In-flight cabin (IFC) systems were often limited to business and first classes in 2000. They consumed 60 W per passenger, weighed more than 15 kg per passenger, had sometimes insufficient reliability and cost around 7000 Euros per seat. However, the services provided were so popular that they were extended to the whole aircraft (like Airbus A380, Boeing 747/777, etc., each with hundreds of passengers).
On the other hand, more and more basic information technologies (Internet access through laptop, PDA, Wi-Fi systems) were going to move on-board once 'enabling technologies' are reality (broadband communications paths, on-board infrastructure, digital LAN, etc.). These technologies would allow taking benefit directly on-board at the seat level of a large set of services already widespread on ground.
Quality of service is a major issue for everyone (aircraft manufacturers, airlines, passengers, etc.). A particular effort has still to be done in that field (reliability, availability, maintainability, etc.).
The ANAIS project aimed at developing a new standard of IFC system providing services to up to 1 000 passengers and to the crew members. Passenger services included video-on-demand, Internet access, e-mails, games, etc. Crew services include passenger control, IFC system control and maintenance.
An additional objective was to federate the several existing analogue and digital distribution systems (audio/video, control & command, phone) into one unique high throughput fault tolerant digital distribution network that should be linked to existing legacy systems: OIS (On-board Information Systems), avionics, satellite communication systems. Beyond fault tolerance, availability of the system is a particular requirement of the airlines that have been disappointed by current systems.

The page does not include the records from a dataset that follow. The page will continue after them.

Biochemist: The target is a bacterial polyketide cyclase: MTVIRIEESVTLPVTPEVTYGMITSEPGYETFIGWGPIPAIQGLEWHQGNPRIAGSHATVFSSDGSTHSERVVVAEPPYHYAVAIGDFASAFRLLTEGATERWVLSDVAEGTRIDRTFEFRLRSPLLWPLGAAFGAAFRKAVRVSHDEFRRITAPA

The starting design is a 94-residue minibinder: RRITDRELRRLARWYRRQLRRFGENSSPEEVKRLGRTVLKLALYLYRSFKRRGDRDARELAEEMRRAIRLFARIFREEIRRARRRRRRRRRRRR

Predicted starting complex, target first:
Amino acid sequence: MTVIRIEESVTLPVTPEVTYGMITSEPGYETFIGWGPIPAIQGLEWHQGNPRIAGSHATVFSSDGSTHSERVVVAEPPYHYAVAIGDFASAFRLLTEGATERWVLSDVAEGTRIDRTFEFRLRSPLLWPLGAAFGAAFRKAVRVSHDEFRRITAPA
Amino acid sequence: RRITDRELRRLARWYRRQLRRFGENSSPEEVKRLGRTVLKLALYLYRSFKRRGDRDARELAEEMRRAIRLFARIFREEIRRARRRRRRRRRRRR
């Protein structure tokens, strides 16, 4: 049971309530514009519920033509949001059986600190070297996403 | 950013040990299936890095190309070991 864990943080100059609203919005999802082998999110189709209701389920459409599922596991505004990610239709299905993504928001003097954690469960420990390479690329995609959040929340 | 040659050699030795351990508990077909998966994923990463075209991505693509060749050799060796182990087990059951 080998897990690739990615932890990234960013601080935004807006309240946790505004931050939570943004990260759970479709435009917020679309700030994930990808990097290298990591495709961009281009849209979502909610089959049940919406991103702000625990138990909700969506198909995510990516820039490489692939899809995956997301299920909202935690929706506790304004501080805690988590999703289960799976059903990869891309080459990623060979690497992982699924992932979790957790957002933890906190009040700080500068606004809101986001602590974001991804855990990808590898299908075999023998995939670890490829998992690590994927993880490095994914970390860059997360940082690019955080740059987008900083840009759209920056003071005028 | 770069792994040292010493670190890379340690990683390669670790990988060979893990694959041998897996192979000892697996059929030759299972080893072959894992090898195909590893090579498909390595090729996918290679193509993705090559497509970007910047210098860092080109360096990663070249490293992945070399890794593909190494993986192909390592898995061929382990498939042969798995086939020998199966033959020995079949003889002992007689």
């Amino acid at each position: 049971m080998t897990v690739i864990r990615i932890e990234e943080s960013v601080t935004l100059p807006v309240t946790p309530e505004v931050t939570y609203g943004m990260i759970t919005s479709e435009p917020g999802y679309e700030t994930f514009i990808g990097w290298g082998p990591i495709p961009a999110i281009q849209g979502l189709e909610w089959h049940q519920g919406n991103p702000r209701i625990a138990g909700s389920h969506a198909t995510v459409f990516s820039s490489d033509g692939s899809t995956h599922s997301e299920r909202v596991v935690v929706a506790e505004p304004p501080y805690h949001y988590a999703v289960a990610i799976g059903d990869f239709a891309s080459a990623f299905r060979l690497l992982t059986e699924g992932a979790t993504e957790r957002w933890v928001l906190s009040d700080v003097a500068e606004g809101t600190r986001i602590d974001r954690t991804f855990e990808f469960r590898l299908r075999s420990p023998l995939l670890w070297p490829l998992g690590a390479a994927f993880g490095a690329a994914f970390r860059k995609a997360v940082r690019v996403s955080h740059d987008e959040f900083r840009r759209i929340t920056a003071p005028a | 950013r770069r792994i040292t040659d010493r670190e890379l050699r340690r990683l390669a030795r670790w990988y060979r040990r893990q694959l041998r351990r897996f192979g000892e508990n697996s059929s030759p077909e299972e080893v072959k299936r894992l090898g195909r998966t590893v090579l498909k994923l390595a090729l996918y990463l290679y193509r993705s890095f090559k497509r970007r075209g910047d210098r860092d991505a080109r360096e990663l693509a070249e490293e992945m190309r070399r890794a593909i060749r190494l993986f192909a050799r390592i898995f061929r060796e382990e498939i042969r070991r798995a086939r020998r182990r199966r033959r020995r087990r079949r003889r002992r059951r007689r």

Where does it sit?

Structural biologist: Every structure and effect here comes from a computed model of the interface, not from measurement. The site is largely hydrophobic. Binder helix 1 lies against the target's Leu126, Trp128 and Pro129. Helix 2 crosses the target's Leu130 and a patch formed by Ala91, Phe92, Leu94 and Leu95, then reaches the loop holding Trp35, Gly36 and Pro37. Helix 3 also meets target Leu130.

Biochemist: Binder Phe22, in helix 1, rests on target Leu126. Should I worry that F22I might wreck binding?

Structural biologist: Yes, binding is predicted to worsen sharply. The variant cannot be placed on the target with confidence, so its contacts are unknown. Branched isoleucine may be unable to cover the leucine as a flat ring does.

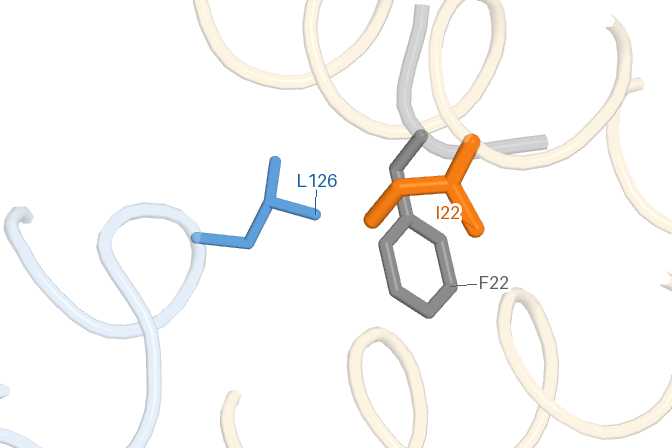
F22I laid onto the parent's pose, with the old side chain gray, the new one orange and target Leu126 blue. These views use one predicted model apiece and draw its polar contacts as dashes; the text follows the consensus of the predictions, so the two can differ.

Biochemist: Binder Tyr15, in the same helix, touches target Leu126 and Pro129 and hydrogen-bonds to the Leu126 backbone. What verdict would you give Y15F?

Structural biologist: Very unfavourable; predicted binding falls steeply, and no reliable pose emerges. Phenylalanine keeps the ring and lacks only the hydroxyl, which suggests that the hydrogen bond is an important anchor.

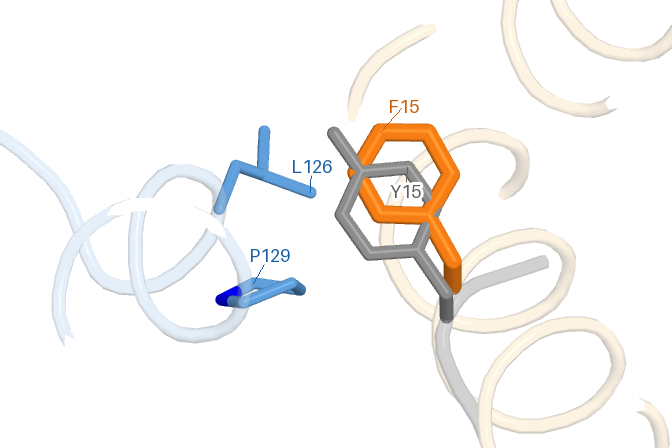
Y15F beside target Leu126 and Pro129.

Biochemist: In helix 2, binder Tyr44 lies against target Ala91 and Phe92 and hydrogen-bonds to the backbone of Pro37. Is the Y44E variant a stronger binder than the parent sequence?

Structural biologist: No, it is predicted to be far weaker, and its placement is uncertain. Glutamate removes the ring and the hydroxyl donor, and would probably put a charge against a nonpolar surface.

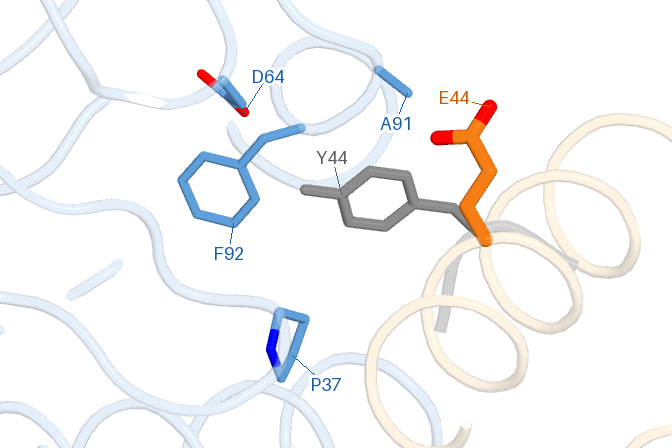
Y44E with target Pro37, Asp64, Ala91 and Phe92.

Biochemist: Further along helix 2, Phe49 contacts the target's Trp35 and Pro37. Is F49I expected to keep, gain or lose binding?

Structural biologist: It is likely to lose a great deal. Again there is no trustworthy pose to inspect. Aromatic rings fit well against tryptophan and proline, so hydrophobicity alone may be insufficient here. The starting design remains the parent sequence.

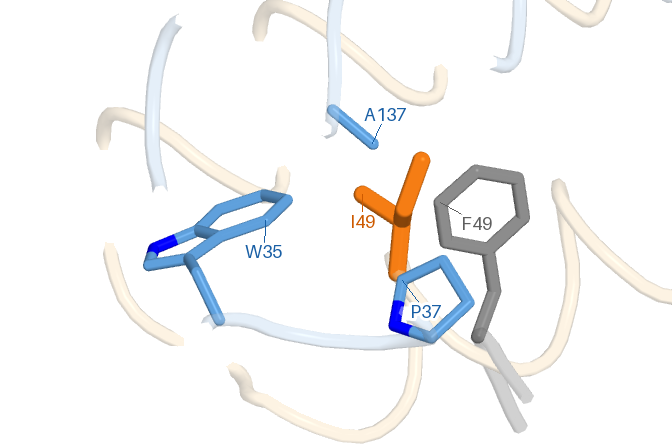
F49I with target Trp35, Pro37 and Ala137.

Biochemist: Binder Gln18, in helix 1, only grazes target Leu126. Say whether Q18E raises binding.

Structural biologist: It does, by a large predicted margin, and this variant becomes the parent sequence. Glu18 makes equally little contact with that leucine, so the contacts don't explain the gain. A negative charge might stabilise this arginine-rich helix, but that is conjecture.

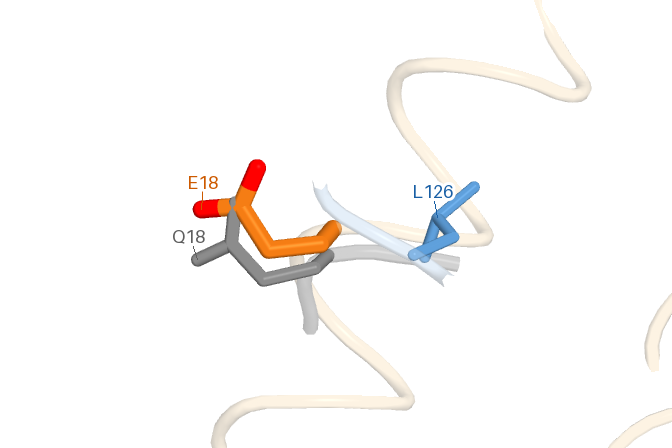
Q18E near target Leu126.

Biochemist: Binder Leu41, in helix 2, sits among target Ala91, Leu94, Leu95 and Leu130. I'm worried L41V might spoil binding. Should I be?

The ANAIS project has also put a special effort on offering significantly lowered weight, volume and power consumption compared to existing systems.
Innovative aspects
Innovative aspects of the ANAIS project relate to the integration of various new technologies into a single aircraft-compliant architecture. All the services has been integrated -at the server level, the network level, and the seat level- so that weight, power consumption, and space requirements are minimised, and ergonomics is improved. Electrical consumption per seat, and system weight was reduced by around 50 %. This was be made possible by using technology from modern 'palm' PCs and advanced local area networks.
The ANAIS test bed has allowed new wireless experiments and connectivity (laptop) at the seat and centralised management of all cabin utilities along with IFC entertainment functions. The ANAIS team proposed a standardised and open platform capable of delivering to the passengers all the emerging services that arise with the advent of broadband Internet access on-board aircraft.
Network
A lot of the effort was put on the cabin distribution network technologies in order to bring a new level of performance, fault tolerance and ease of installation. The ANAIS team made a large use of COTS products including gigabit and 100 Mb Ethernet. Customised for the specific needs of the IFC, with ring and daisy chain extensions, the Ethernet proved to be very well adapted to the aircraft cabin environment. The ANAIS cabin distribution network was partly operating on optical fibre which required innovative solutions (e.g. use of specific aircraft plastics, shock-resistant fibres and installation operations).
Seat terminal
Seat terminal is the most visible part of the system, its ergonomics must be well suited to passengers habit. Also, the number of items make it very important to optimise.
In terms of weight and power consumption. The objectives of ANAIS concerning the seat terminal address its connectivity, ergonomics and embedability. A number of alternative input devices and external interfaces has been tested and evaluated for suitability with different services and external devices (laptops, PDAs, joysticks, etc.). A more flexible alternative to the multi-function integrated personal controller unit (PCU) has been developed, which allowed system services or functions to be added, removed or reconfigured without the need to swap out seat equipment. Also, an evaluation of the benefits and viability of implementing wireless technology at the seat, for cable reduction (seat to seat) and connection of passenger devices has been made.
Crew terminal
The cabin crew console (CCC) is the common panel for all cabin crew related applications from browser applications up to critical application (cabin management system). It is the central access point for the cabin crew for all basic cabin systems. Thus an access for crew and maintenance staff to the applications can be provided from different locations (e.g. entry areas, galleys, video control center, lower facilities). The CCC provided an open interface for other systems to be controlled by the cabin and maintenance crew. A standard browser interface allowed various functions and systems to use the CCC for remote controlling.
Servers & services
Major services were audio & video on demand to the seat, live TV, interactive services through web interface at the seat and on-board comfort services. The most demanding service is video on demand which had to be supplied to every passenger with the same high level of quality as digital satellite TV (MPEG2) at home. Existing services like 'moving map' and in-flight information gained interactivity and attractiveness with the new possibilities offered by the system (individual interface + video animation). A whole new set of services emerging from the internet e-mail, information, on-line games, audio and video streams, office in the sky, IP-phone - were offered to passengers making the travel a relaxing and/or efficient time. A generic high performance server architecture has been developed that shall suit the various services requirements. Along with this passengers related "entertainment" services comes a set of productivity tools for the cabin and maintenance crew available at the cabin crew console. It ranges from integrated public announcement to centralised control on IFC system functions, or automatic line replaceable unit (LRU) fault detection and reporting.